Toplumsal konumu ne olursa olsun, herkes Divan-i Hümayuna doğrudan
doğruya başvurabilirdi. Reaya önemli işler için İstanbul'a heyet halinde temsilcilerini gönderirdi. Dolayısıyla, adalet ve güvenliğin en emin olduğu yerler, başkente en yakın yörelerdi. Uzak bölgelerde davacılar daha çok şikayetlerini bildirmek için kadı mahkemelerine giderler; orada kadı, şikayetleri defterine kaydeder, İstanbul'a resmi bir şikayet mektubu gönderirdi. Dava ivediyse, İstanbul'a bir sözcü yollanırdı. Kadı yoluyla topluca yapılan başvurulara arz-ı mazhar denirdi. 17. yüzyılda divana gelen şikayet arzları dolayısıyla yazılan fermanlar, şikayet defteri denilen ayn defterlerde kaydolunmaya başlanmıştır. Bütün bu bürokratik ilgi, reayanın himayesine verilen önemi vurgular.
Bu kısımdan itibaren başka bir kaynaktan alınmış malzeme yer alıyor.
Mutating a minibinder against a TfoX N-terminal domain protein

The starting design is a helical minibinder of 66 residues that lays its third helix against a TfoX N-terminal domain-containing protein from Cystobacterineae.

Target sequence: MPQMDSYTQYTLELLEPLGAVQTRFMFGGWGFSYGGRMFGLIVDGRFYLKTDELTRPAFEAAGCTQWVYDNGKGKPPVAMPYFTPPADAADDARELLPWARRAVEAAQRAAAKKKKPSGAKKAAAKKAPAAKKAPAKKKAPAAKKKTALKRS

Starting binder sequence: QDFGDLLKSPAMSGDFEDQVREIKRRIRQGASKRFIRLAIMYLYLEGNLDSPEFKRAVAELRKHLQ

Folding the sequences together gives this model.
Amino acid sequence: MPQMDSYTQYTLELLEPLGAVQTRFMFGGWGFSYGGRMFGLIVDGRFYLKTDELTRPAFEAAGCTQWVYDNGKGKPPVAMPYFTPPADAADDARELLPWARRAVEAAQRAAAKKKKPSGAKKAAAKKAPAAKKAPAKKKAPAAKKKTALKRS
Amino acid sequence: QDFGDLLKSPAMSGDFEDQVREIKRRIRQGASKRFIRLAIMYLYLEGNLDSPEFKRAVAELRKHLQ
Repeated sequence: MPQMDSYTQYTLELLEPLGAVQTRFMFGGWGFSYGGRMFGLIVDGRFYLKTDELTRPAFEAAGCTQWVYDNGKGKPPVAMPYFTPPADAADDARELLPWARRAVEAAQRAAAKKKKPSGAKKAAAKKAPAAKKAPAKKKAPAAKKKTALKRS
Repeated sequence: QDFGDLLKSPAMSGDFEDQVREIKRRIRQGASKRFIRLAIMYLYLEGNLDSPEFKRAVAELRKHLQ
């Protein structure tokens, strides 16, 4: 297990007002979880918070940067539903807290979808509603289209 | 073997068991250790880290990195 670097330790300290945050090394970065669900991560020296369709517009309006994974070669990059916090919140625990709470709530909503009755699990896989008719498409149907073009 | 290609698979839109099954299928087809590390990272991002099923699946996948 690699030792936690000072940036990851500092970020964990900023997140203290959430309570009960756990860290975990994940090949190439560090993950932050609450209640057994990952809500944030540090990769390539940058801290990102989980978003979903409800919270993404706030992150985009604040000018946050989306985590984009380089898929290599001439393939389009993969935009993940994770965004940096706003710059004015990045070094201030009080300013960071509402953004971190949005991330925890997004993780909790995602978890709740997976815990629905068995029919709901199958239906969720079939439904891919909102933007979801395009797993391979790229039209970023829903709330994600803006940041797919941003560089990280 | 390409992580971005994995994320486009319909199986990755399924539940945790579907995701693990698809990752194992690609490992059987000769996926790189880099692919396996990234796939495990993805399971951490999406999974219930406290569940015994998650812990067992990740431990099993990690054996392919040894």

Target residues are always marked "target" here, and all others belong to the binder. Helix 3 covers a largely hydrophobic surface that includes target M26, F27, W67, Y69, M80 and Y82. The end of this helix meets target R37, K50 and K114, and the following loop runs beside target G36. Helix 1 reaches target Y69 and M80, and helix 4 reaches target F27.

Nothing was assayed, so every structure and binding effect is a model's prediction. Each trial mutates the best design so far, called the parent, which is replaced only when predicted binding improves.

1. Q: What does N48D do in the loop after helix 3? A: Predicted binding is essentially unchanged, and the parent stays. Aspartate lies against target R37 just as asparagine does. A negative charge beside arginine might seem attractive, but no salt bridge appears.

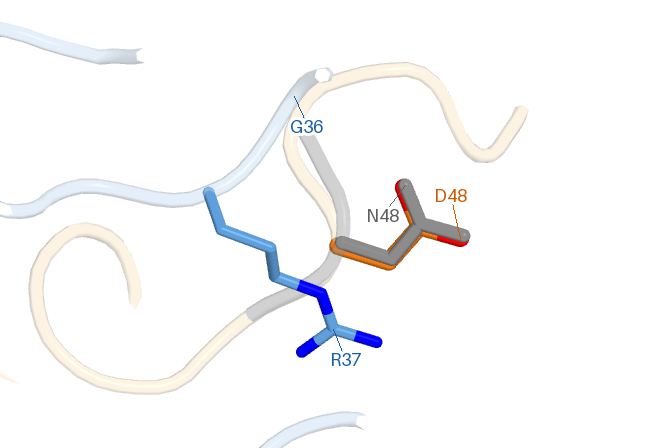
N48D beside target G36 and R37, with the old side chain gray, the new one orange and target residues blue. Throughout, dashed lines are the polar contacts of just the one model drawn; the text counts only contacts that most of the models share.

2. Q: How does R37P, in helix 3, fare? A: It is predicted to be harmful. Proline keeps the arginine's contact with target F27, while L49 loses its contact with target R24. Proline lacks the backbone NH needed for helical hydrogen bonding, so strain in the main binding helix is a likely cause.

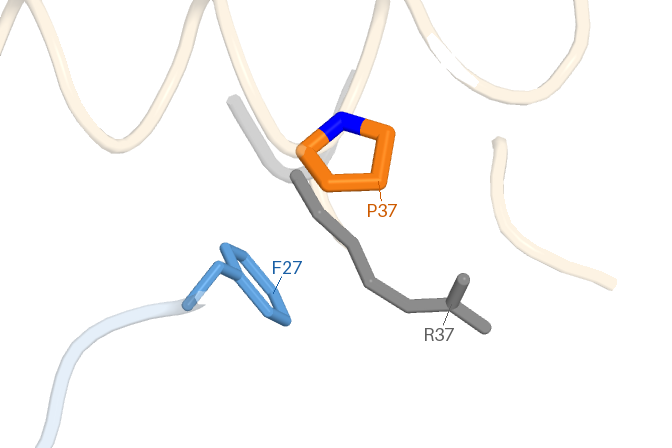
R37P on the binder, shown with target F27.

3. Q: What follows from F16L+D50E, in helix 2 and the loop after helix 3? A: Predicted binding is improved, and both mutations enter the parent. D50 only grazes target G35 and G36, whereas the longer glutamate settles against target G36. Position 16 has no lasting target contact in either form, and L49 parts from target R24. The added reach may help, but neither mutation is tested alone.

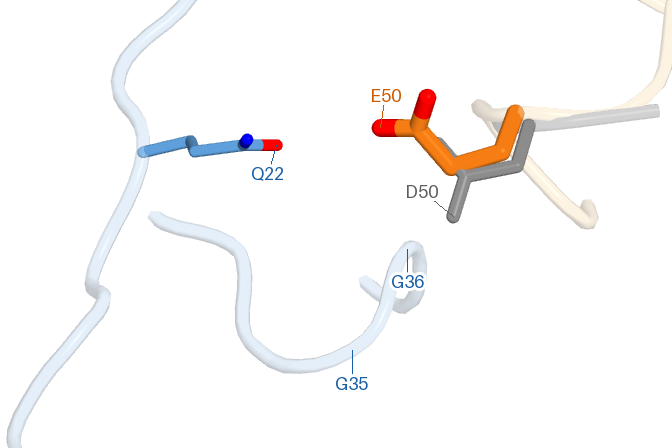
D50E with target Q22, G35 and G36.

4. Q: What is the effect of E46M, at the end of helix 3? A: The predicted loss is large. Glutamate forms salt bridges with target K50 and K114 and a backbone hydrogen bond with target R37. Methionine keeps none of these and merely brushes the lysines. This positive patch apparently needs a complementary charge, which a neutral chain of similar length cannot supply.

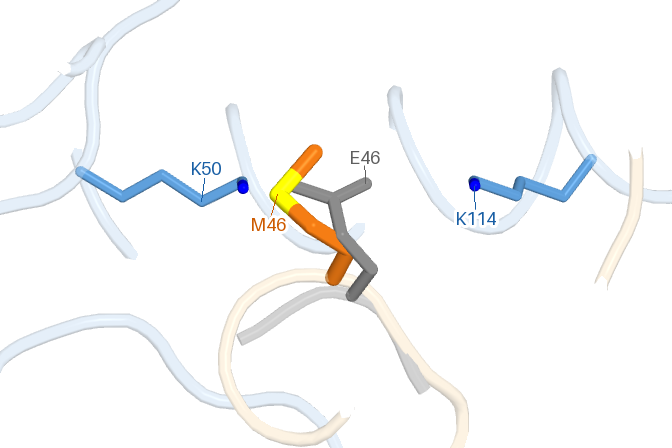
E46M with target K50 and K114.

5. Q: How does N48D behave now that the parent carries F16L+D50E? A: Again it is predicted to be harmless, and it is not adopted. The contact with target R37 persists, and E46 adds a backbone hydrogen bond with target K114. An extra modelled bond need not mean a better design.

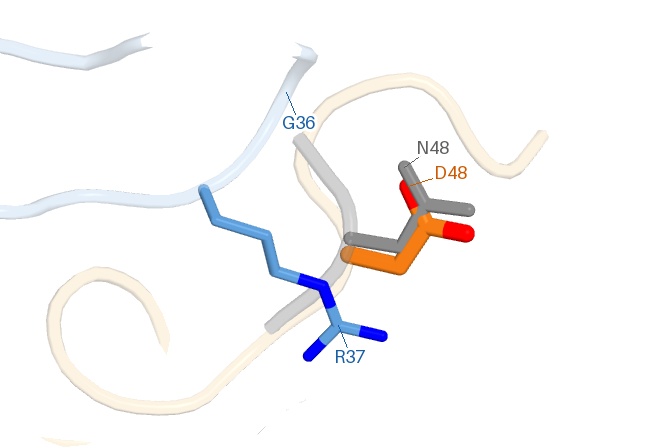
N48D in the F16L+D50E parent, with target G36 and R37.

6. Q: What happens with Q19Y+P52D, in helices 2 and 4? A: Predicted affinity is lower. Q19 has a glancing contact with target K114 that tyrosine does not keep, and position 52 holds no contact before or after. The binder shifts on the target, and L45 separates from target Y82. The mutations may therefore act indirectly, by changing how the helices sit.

Şikayetler genellikle, ağır vergi yükü, vergi toplanmasına ilişkin yolsuzluklar, eşkıya ya da yerel yetkililerin baskısıyla ilgiliydi. Kimi zaman sultan, halkı gözalıcı davranışlarla memnun etme yolunu seçerek, hukukun inceliklerini bir yana bırakır, hazinenin çıkarlarını gözardı ederdi. Özetle, ister Anadolu Türkü olsun ister Balkan Hıristiyanı, halk sultana her türlü haksızlığı ortadan kaldırabilecek en yüce adalet makamı, bir şefkat simgesi olarak bakmalıydı.